■ EXERCISE DETAILS ■
Transcribed word for word, the lines below from the one with "## Heavy-chain F55Q and L99I" through the last line of the records form the answer; no picture is to be included.

(Source records)
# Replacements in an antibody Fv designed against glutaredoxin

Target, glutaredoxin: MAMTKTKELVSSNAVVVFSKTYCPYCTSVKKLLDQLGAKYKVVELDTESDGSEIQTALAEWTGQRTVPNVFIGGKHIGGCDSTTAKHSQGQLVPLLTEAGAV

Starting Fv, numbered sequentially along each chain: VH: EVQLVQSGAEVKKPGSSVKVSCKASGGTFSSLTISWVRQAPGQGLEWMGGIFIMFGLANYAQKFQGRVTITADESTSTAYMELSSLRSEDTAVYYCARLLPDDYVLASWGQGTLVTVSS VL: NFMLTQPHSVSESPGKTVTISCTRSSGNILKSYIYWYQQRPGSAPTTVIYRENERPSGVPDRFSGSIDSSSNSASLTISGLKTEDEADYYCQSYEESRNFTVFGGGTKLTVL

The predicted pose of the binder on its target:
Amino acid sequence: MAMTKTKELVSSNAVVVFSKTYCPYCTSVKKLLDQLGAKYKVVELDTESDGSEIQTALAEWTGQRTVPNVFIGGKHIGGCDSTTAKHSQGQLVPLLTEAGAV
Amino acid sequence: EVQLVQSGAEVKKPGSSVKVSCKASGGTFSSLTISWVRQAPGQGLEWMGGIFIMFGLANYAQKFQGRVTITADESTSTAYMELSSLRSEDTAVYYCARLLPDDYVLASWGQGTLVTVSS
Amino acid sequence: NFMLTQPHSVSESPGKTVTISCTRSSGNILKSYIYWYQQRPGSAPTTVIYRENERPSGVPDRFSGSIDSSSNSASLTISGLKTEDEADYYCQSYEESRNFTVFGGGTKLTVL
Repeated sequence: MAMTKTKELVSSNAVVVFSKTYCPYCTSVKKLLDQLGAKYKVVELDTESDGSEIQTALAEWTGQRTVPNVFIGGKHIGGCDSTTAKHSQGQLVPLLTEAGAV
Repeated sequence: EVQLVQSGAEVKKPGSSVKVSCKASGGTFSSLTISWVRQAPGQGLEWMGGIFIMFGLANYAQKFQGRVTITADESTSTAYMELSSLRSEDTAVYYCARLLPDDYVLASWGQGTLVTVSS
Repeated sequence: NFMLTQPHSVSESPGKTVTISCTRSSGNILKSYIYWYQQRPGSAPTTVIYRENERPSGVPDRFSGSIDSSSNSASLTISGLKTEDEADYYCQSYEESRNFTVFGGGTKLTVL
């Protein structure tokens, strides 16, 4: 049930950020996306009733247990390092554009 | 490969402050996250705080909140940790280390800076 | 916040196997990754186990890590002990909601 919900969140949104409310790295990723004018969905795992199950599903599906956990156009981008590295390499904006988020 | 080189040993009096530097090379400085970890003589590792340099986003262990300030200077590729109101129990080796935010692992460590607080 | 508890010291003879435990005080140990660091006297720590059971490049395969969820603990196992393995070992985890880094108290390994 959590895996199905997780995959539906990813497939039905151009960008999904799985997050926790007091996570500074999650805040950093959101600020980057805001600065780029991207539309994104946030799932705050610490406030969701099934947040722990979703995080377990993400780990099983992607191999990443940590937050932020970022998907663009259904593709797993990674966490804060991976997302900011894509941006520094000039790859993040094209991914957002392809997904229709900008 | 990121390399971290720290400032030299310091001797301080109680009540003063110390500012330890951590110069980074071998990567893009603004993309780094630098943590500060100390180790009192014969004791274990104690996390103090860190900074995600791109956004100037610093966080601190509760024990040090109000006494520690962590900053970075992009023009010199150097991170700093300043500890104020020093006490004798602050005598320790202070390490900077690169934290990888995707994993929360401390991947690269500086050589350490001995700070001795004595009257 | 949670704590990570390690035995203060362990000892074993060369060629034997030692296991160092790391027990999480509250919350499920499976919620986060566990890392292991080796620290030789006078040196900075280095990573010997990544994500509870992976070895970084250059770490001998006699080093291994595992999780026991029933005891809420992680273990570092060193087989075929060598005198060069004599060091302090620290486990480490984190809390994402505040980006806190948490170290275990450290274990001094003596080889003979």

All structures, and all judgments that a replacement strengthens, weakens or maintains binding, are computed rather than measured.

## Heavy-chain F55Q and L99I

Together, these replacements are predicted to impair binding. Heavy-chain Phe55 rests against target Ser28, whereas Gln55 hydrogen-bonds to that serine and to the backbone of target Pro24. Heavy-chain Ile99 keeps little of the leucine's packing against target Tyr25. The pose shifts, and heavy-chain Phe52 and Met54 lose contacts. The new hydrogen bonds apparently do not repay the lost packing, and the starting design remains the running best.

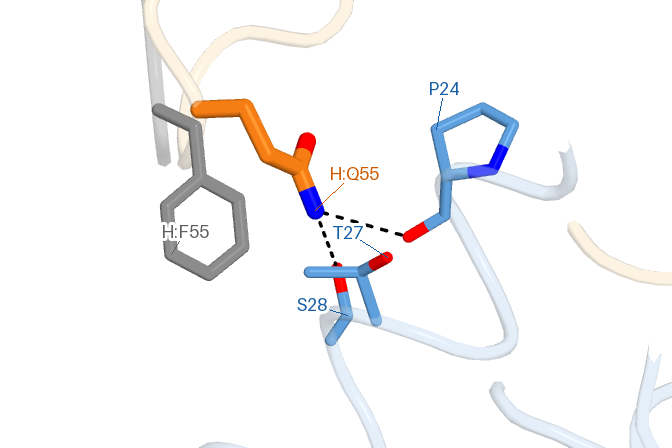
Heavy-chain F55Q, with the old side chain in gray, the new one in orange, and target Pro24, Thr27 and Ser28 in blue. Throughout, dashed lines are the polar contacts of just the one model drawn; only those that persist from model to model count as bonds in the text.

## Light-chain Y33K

■ EXERCISE RESPONSE ■
## Heavy-chain F55Q and L99I

Together, these replacements are predicted to impair binding. Heavy-chain Phe55 rests against target Ser28, whereas Gln55 hydrogen-bonds to that serine and to the backbone of target Pro24. Heavy-chain Ile99 keeps little of the leucine's packing against target Tyr25. The pose shifts, and heavy-chain Phe52 and Met54 lose contacts. The new hydrogen bonds apparently do not repay the lost packing, and the starting design remains the running best.

Heavy-chain F55Q, with the old side chain in gray, the new one in orange, and target Pro24, Thr27 and Ser28 in blue. Throughout, dashed lines are the polar contacts of just the one model drawn; only those that persist from model to model count as bonds in the text.

## Light-chain Y33K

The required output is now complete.